▶ [Exercise aim]:
Write out the entries below exactly. End with the line that contains "Here is the predicted".

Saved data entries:

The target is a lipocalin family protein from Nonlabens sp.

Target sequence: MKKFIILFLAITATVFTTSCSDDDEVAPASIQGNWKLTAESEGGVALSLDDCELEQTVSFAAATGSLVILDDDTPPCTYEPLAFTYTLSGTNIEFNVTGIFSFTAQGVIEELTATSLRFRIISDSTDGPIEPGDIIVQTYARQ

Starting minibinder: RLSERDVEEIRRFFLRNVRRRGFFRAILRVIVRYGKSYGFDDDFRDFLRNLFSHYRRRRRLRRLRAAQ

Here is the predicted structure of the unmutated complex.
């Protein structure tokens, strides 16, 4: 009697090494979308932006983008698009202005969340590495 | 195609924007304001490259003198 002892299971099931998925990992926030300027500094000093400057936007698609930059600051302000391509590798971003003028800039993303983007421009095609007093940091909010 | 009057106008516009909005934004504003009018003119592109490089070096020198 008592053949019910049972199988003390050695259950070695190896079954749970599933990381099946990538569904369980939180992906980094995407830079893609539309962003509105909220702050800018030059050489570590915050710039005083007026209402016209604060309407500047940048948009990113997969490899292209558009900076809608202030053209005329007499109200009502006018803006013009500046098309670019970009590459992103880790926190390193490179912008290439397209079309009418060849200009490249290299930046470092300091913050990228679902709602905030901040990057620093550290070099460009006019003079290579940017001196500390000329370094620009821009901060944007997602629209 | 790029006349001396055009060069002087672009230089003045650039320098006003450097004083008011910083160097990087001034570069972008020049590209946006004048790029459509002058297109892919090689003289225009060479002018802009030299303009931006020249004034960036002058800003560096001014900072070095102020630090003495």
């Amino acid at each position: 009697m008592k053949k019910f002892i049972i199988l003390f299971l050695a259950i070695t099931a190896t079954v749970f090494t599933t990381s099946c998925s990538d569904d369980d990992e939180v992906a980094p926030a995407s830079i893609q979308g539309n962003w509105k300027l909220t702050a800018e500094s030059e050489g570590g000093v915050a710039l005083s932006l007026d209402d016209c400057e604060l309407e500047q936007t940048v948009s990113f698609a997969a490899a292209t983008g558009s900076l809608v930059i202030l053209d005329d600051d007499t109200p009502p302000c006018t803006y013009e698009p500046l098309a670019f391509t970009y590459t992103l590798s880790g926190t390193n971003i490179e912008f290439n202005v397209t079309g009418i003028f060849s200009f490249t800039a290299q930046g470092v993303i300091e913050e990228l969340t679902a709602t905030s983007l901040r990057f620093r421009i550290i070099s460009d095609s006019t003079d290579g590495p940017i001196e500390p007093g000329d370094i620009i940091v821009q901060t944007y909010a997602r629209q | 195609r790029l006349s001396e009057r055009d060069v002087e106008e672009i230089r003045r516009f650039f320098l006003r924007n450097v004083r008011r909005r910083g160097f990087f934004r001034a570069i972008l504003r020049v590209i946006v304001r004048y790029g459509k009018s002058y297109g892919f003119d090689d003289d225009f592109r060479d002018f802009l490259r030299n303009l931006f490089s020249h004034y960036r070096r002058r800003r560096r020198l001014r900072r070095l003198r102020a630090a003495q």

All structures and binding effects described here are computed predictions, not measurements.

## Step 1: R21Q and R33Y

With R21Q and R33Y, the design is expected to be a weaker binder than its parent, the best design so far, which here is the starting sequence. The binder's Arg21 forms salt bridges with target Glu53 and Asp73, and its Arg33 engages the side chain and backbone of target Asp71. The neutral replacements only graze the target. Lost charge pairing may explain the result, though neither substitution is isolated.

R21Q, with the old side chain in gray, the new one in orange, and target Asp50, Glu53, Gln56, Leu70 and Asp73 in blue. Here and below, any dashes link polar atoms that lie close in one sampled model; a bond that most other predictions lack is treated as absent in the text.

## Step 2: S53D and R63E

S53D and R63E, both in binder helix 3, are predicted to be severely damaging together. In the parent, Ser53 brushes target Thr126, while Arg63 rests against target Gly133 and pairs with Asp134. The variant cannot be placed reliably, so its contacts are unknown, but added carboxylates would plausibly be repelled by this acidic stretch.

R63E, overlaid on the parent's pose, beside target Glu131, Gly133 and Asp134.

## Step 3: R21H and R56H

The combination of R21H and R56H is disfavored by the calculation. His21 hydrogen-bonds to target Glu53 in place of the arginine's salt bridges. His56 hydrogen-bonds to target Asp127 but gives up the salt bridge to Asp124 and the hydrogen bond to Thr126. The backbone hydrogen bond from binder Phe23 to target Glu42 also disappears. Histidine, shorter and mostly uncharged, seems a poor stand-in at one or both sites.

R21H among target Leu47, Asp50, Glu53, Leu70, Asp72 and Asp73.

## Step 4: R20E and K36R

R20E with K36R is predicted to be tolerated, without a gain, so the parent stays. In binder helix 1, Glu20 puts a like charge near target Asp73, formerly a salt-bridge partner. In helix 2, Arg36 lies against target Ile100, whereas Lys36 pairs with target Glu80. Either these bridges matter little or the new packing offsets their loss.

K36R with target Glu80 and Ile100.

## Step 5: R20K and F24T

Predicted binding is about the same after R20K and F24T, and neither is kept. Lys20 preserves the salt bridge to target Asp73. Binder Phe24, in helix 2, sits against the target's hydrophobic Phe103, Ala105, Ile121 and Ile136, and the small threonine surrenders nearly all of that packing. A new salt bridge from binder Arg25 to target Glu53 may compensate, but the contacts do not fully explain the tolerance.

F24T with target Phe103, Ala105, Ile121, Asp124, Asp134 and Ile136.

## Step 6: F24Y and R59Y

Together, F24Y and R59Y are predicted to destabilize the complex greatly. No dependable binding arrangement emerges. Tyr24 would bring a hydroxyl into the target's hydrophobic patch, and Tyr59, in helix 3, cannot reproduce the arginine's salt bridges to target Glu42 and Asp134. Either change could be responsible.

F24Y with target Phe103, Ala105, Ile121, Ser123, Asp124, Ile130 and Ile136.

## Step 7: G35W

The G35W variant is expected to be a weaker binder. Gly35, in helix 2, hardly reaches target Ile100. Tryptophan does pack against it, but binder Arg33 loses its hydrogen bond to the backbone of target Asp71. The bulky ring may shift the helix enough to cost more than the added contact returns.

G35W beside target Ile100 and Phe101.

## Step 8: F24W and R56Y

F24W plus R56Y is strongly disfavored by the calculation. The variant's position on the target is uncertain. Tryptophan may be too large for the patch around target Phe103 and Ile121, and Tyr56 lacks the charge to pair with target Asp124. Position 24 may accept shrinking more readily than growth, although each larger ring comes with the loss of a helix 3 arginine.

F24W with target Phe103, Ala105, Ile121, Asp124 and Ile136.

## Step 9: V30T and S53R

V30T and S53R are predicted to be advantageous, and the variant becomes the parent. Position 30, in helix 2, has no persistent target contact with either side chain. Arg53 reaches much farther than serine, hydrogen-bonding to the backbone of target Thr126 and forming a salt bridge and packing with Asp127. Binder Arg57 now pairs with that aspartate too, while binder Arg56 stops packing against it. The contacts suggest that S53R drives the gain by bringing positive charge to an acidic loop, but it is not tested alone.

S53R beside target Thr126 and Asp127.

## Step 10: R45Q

▶ [Answer to this exercise]:
The target is a lipocalin family protein from Nonlabens sp.

Target sequence: MKKFIILFLAITATVFTTSCSDDDEVAPASIQGNWKLTAESEGGVALSLDDCELEQTVSFAAATGSLVILDDDTPPCTYEPLAFTYTLSGTNIEFNVTGIFSFTAQGVIEELTATSLRFRIISDSTDGPIEPGDIIVQTYARQ

Starting minibinder: RLSERDVEEIRRFFLRNVRRRGFFRAILRVIVRYGKSYGFDDDFRDFLRNLFSHYRRRRRLRRLRAAQ

Here is the predicted structure of the unmutated complex.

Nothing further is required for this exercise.